A study recently published in Scientific Reports discovered that 65% of Lyme disease patients irrespective of their disease stage respond to several microbes. As a consequence, the authors have demonstrated that microbial infections in individuals suffering from Lyme disease do not follow the “one microbe, one disease” status-quo. Moreover, the probability that Lyme disease patients would respond to multiple microbes associated with the tick-borne disease is an astounding 85 %.
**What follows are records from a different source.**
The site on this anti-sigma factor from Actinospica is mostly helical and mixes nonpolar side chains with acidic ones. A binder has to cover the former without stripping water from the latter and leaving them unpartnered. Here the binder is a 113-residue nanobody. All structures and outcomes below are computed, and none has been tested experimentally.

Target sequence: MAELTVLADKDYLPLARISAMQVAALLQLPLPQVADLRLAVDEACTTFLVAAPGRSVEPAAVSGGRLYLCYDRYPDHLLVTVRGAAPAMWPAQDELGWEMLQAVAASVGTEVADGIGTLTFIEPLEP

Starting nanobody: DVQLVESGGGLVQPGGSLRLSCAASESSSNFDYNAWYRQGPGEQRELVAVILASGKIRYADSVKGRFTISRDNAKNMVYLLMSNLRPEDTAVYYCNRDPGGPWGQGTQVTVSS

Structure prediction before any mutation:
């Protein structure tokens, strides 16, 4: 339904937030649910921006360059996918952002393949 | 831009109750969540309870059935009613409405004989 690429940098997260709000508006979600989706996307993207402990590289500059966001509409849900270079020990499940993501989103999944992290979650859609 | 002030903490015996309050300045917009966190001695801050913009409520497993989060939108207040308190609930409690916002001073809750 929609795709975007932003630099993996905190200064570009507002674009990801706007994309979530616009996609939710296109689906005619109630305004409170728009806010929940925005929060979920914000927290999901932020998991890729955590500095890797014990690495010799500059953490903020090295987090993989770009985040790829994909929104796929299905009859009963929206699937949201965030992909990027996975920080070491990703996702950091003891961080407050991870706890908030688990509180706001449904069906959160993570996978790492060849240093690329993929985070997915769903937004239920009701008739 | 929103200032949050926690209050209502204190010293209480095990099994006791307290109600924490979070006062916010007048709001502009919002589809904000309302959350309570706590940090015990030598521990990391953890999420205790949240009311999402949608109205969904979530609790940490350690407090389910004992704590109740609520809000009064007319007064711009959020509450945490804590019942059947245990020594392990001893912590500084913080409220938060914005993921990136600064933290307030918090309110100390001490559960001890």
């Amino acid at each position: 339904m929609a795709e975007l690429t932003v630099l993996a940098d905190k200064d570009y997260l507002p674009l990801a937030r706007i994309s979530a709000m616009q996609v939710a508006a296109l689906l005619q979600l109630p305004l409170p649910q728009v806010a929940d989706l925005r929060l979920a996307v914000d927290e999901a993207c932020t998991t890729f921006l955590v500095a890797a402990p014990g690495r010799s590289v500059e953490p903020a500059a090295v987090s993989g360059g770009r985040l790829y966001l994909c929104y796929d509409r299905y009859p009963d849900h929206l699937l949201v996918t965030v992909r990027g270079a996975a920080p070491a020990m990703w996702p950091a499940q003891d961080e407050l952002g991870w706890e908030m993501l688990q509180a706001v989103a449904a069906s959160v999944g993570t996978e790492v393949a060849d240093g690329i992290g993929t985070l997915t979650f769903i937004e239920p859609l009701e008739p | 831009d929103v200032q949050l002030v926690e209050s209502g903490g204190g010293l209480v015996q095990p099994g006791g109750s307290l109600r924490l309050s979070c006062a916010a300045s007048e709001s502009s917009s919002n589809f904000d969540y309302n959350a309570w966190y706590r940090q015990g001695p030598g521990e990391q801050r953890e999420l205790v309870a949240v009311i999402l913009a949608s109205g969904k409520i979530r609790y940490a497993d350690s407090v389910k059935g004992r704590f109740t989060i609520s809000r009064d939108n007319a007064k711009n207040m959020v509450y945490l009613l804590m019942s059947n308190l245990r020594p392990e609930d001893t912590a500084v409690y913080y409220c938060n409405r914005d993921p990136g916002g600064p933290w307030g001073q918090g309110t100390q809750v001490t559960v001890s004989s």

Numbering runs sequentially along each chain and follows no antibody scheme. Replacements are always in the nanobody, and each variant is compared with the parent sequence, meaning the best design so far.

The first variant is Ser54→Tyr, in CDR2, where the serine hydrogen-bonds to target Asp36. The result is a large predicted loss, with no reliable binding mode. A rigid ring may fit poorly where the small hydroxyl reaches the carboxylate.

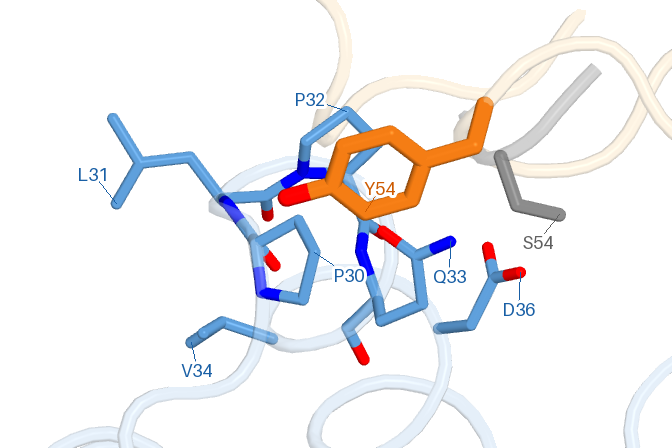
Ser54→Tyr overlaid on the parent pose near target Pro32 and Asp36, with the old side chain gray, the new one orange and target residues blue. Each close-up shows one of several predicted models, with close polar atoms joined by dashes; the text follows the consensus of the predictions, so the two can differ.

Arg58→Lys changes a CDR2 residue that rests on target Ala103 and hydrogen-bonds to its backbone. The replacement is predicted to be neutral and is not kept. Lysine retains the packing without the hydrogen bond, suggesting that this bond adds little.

Researchers have observed a remarkable 65% Lyme disease (LD) patients at different disease stages, respond to various microbes signifying that microbial infections in LD patients do not follow the “one microbe, one disease” Germ Theory. Furthermore, the authors have indicated a novel Borrelia biomarker, “Borrelia persistent form,” that can enhance the sensitivity of any existing LD diagnostic tests. Using the Centers for Disease Control and Prevention (CDC) recommended two-tier method, Garg et al., show that 72% of individuals (i.e., 3 / 4 individuals) classified “negative” by the CDC two-tier LD test, were positive for ‘Borrelia persistent form’ and other microbes such as Babesia, Bartonella, and Ehrlichia. Co-infections transmitted by the ticks to humans are common and documented in multiple countries like Australia, Germany, the Netherlands, Sweden, the UK, and the US to mention the least. However, the research by Garg et al. argues that prolonged exposure to tick transmitted microbes weakens the human immune system increasing the host’s vulnerability to other common microbes’ labelled “non-tick-borne opportunistic microbes,” such as Chlamydia, Mycoplasma, Epstein-Barr virus and many more.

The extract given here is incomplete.